Kevin Sullivan

Personal information
- Born: March 20, 1974 (age 52) Brantford, Ontario
- Education: University of Michigan
- Height: 5 ft 11 in (180 cm)
- Weight: 147 lb (67 kg; 10 st 7 lb)

Sport
- Country: Canada
- Sport: Track and field
- Event(s): 1500 m, Mile
- University team: Michigan Wolverines
- Now coaching: Michigan Wolverines
- Personal bests: 1500 m: 3:31.71 NR; Mile: 3:50.26 NR;

Medal record
Track and field
Representing Canada
Commonwealth Games
| Silver medal – second place | 1994 Victoria | 1500 m |
World Junior Championships
| Bronze medal – third place | 1992 Seoul | 1500 m |

= Kevin Sullivan (runner) =

Canadian athletics competitor (born 1974)
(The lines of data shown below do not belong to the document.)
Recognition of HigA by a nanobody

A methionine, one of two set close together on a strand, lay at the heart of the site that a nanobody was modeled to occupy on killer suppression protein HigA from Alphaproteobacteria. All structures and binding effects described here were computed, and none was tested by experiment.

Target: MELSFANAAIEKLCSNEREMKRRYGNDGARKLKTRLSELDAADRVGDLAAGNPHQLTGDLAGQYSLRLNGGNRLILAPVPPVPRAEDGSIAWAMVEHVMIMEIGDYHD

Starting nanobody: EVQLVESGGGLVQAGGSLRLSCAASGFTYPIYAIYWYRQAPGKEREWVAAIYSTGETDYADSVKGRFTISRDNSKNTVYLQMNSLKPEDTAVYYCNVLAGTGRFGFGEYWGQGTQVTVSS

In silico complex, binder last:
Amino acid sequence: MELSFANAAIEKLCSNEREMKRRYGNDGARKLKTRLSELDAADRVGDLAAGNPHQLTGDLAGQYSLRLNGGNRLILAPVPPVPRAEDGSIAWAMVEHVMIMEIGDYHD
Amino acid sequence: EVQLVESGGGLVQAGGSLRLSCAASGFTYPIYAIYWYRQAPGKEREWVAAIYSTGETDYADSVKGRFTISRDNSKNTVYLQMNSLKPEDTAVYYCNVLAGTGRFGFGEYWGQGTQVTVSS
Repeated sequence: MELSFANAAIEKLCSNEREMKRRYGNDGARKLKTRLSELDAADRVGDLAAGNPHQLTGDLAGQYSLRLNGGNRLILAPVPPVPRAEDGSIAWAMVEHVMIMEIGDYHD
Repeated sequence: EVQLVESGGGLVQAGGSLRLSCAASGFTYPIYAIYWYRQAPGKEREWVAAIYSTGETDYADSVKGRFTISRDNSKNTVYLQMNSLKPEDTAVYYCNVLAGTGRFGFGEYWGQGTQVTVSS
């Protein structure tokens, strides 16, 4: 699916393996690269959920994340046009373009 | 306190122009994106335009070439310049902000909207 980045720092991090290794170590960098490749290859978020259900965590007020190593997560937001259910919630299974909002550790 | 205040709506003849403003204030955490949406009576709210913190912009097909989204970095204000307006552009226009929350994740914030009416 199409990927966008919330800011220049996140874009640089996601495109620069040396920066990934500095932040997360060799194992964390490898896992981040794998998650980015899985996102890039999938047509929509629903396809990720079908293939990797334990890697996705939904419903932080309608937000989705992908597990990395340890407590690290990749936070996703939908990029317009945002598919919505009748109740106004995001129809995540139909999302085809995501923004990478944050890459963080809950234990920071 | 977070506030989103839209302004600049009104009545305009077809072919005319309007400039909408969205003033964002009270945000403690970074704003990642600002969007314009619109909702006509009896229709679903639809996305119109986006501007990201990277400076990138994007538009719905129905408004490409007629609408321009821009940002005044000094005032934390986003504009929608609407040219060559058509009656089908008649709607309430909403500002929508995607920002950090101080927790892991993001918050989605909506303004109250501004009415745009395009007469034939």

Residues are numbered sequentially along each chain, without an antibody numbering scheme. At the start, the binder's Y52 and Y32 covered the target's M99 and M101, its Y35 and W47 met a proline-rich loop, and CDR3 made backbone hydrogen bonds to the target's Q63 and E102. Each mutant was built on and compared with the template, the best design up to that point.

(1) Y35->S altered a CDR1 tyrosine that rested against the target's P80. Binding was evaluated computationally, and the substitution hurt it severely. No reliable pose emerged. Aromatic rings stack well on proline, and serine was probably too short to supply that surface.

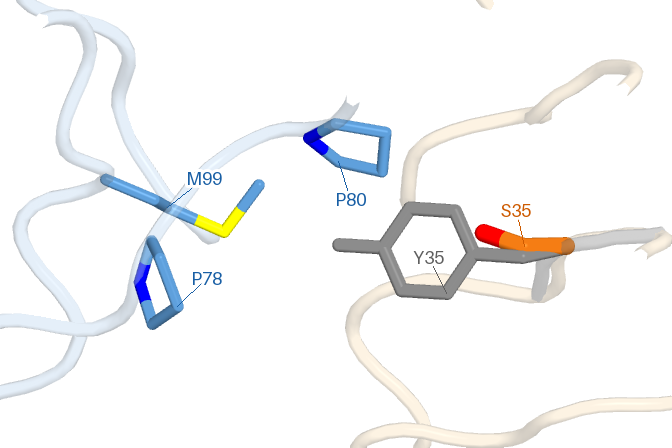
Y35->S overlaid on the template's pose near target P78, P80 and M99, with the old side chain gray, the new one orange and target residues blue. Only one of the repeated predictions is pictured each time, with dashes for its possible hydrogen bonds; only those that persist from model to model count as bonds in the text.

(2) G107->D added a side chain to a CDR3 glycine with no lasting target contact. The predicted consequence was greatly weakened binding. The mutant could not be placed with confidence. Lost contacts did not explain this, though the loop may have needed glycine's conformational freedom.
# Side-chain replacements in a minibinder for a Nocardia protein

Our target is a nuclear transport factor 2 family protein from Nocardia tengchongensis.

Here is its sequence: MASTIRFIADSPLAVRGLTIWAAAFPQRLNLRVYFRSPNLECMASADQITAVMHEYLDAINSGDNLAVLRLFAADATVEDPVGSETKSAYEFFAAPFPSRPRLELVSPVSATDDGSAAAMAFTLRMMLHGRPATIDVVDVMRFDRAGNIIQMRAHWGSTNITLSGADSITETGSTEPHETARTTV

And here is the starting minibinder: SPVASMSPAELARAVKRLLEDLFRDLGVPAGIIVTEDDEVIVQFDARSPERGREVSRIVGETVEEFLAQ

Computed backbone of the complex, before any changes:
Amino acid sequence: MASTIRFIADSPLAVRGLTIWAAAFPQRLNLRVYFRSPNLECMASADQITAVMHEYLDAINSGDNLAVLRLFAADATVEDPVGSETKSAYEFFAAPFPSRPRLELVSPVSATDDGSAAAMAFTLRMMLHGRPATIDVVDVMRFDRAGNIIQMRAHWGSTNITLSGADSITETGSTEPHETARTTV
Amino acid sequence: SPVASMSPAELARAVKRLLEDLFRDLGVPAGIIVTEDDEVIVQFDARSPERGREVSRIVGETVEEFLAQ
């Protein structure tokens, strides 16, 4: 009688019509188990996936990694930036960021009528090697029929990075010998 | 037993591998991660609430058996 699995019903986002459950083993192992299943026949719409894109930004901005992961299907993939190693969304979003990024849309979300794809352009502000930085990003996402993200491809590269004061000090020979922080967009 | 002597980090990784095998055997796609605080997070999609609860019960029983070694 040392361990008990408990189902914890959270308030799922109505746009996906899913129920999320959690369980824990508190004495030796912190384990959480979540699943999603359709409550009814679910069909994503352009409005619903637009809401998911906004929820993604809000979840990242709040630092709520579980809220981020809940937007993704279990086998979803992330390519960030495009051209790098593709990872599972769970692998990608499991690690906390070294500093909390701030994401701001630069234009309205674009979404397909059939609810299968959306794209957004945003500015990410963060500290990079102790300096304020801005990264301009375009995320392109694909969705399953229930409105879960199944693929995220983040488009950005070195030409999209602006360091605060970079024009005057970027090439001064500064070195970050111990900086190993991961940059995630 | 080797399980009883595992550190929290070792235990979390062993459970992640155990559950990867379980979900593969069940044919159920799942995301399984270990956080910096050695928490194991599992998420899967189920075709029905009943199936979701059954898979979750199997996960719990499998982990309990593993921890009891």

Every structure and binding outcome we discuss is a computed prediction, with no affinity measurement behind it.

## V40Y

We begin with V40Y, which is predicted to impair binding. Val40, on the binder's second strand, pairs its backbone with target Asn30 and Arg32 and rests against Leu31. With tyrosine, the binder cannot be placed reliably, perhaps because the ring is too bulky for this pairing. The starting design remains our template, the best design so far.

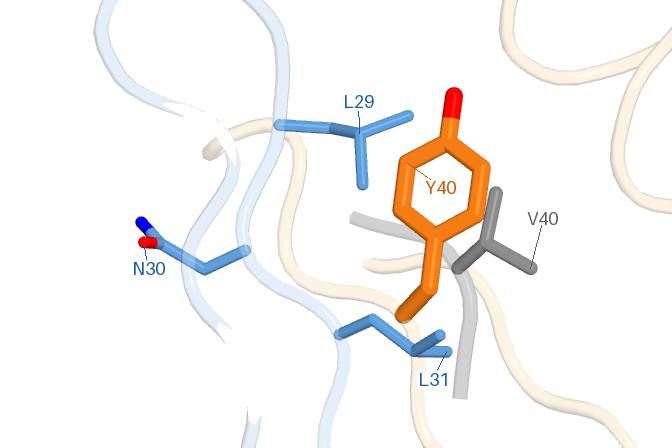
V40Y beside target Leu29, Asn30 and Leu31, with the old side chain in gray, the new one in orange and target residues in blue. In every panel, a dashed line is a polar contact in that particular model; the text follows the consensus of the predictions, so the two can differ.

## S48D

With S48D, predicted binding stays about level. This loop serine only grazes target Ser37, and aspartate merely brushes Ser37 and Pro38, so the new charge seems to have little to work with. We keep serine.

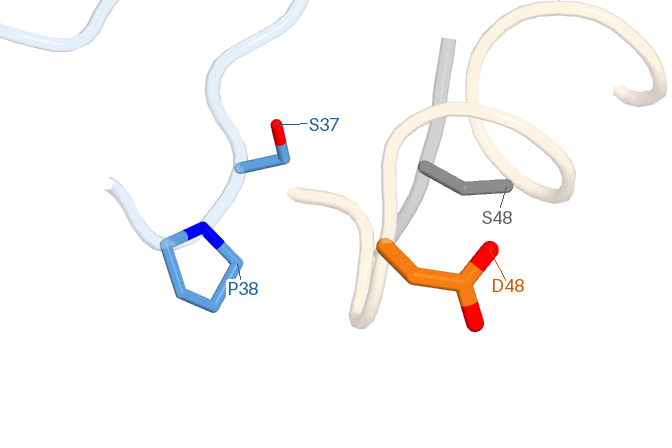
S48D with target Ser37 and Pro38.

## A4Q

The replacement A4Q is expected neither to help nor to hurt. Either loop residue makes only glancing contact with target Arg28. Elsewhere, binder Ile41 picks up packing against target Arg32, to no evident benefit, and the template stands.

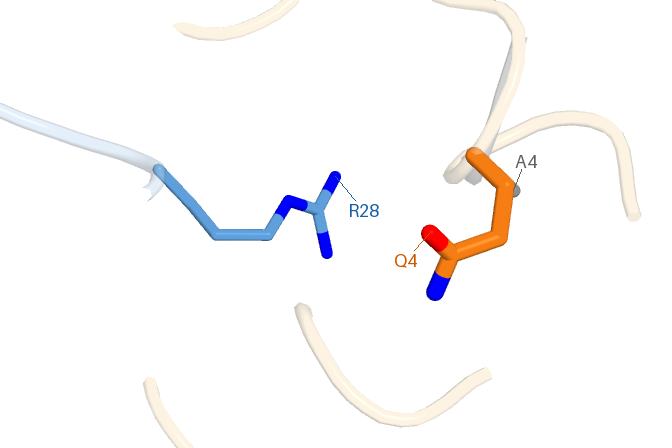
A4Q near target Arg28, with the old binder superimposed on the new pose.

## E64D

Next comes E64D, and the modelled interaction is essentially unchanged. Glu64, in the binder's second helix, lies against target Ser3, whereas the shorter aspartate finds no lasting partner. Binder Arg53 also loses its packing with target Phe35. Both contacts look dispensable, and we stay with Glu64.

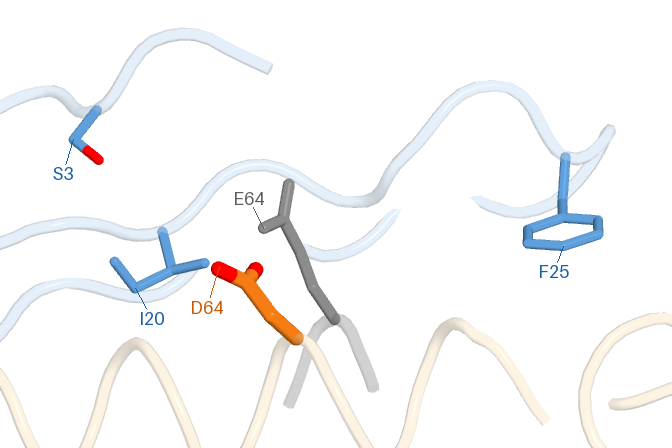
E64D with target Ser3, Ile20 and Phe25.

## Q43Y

Kevin Sullivan (born March 20, 1974) is a retired Canadian middle-distance runner who holds the Canadian records in the 1500 m and the mile. Since 2014, he has served as the head coach of the track and field and cross country teams at his alma mater, the University of Michigan

==Personal life==
Sullivan studied civil engineering at the University of Michigan where he had 14 All-American honours and won 4 NCAA titles (one relay and 3 individual). Sulivan's father, Richard, is a machinist. He has two brothers, Darren and Colin. He played hockey and soccer while growing up in Brantford. Kevin is Married to Ilora Cipolat a former track and field Coach at West Virginia University. Kevin and Ilora are the parents of Cian Sullivan. The couple reside live in Ann Arbor, Michigan

==Athletics career==
Sullivan competed in 1000 metres, 1500 metres, and mile events and represented Canada. His personal best times are 3:31.71 for the 1500 (set in June 2000) and 3:50.36 for the mile. He is the former Canadian record-holder for the indoor 3000 m, 7:40.17 (set February 9, 2007). His best Olympic showing is a fifth-place finish at Sydney. In 2005, he left his longtime Michigan coach, Ron Warhurst, to train under the coaching of Juli Henner. In the 2008 Summer Olympics, Sullivan reached the semi-finals of the 1500 metres but failed to qualify for the final. Sullivan was also a torchbearer for the 2010 Winter Olympics, carrying the torch into Brantford.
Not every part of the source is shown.